University of California, Los Angeles

Dr. Toga is a professor of neurology and Associate Dean at the Geffen School of Medicine, Associate Vice Provost at UCLA, the founder and director of the Laboratory of Neuro Imaging, associate director of the UCLA Brain Mapping Center and the founding editor-in-chief of the journal NeuroImage. He holds the chairmanship of numerous committees within UCLA, NIH and a variety of international task forces and is a member of the UCLA Brain Research Institute and past director of admissions of the neuroscience graduate program.

His research is focused on neuroimaging, mapping brain structure and function, and brain atlasing. He studies structural and functional relationships in normal and pathological conditions in populations using a variety of imaging approaches. He also studies cerebral metabolism and neurovascular coupling, was trained in neuroscience and computer science and has written more than 550 papers, including chapters, reviews and eight books. Recruited to UCLA in 1987, Toga formed and directs the Laboratory of Neuro Imaging. This 110-member laboratory includes graduate students and scientists from neurobiological disciplines, computer science, physics, mathematics and others, and houses one of the largest computing facilities of any University of California research laboratory.

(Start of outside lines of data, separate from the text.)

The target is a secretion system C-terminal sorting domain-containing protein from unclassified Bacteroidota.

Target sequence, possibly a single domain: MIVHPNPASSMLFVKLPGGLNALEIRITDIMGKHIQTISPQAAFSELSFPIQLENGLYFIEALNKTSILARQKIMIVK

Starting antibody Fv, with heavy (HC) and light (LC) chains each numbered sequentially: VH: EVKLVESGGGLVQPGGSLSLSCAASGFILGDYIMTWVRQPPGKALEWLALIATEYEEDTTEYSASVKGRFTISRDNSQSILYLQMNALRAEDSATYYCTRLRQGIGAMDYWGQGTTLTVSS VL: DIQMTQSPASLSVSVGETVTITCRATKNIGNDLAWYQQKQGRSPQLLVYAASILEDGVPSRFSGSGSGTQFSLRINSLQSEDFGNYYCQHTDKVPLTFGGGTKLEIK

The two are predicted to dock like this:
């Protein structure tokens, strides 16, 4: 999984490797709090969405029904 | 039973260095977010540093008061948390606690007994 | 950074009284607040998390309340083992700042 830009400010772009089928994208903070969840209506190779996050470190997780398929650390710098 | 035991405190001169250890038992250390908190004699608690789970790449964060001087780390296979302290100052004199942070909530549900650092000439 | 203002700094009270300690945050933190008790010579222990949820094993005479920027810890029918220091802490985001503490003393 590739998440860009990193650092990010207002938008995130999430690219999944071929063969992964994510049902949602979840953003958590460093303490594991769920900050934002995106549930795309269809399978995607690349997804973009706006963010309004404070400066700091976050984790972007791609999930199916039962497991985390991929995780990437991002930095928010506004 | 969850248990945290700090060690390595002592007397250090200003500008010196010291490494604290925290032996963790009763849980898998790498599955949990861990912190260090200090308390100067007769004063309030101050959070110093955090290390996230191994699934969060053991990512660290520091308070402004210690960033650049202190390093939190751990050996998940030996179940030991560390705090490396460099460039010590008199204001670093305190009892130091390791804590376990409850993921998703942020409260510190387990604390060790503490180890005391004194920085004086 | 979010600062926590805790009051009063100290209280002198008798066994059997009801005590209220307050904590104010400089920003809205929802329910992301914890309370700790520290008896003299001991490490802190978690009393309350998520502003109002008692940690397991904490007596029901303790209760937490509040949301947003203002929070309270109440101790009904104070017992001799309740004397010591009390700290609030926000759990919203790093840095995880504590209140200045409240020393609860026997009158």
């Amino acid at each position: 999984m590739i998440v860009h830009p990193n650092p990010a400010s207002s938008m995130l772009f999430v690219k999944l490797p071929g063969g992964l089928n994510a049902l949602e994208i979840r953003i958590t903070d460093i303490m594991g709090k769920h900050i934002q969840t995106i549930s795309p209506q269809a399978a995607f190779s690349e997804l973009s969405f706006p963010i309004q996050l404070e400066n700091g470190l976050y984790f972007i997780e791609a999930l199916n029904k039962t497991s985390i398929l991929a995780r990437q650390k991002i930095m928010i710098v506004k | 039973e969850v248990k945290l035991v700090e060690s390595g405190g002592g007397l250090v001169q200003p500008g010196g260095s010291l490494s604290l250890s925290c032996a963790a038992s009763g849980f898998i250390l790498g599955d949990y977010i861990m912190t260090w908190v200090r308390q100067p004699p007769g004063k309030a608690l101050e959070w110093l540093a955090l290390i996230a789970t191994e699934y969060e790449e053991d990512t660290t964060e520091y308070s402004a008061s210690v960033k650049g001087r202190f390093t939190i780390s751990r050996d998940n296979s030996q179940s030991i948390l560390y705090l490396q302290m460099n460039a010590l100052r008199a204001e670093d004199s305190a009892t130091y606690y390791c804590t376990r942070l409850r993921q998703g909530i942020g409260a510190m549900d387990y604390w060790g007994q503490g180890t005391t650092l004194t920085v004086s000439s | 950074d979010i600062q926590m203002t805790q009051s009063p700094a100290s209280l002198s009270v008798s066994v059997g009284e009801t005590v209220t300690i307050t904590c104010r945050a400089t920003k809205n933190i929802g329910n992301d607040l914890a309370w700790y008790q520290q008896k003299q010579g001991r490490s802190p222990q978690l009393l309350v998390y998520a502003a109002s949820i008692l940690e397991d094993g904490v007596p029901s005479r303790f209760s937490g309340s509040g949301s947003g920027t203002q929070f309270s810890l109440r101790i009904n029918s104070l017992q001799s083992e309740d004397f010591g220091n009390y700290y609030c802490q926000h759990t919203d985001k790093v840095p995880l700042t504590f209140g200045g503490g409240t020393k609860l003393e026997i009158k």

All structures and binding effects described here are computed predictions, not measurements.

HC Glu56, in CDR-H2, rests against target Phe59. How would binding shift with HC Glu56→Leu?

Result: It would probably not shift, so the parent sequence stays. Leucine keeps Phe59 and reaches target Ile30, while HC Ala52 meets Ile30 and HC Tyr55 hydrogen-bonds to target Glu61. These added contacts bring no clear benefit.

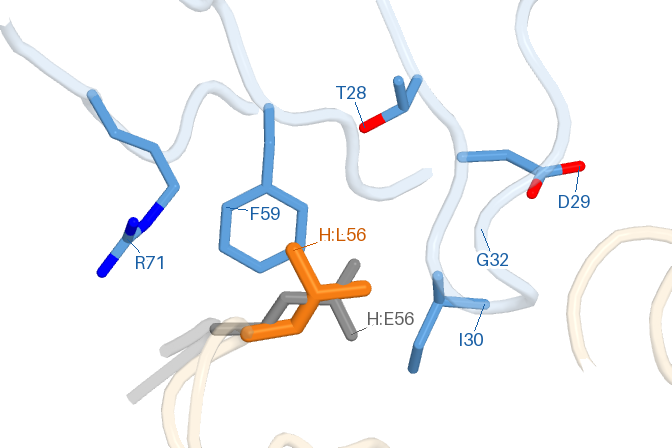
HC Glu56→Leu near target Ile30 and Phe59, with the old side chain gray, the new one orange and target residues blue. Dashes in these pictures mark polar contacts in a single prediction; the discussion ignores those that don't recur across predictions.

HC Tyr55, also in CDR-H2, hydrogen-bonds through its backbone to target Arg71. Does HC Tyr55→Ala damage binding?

With his diverse team, Toga has been responsible for a number of breakthrough advances in various areas of neuroscience and has studied neuroanatomic variability within specific subpopulations. Spanning from cellular architectural morphology to whole brain systems, specific research projects focus on the developing human brain, dementing diseases such as Alzheimer's, schizophrenia, brain tumor, depression, fetal alcohol syndrome, autism and other psychiatric and neurological diseases. This research has resulted in new statistical methods for quantitating structure/function relationships as determined in a variety of brain imaging modalities. He has developed unique mathematical techniques for global and local warping of images and multidimensional modeling as well as visualization of composite brain image sets (e.g., anatomy, histology, autoradiography, rate of change and pharmacological variables).

Toga has received numerous awards and honors in computer science, graphics and neuroscience, received the SPIE image processing ‘cum laude’ award, the Di Chiro Award for Outstanding Scientific Researcher and was a finalist in the American Medical Informatics Association 1997 best theoretical paper competition. He received the Smithsonian Award for Scientific Innovation in 1999, and was also given the Telly Award and the Communication Award in 1999.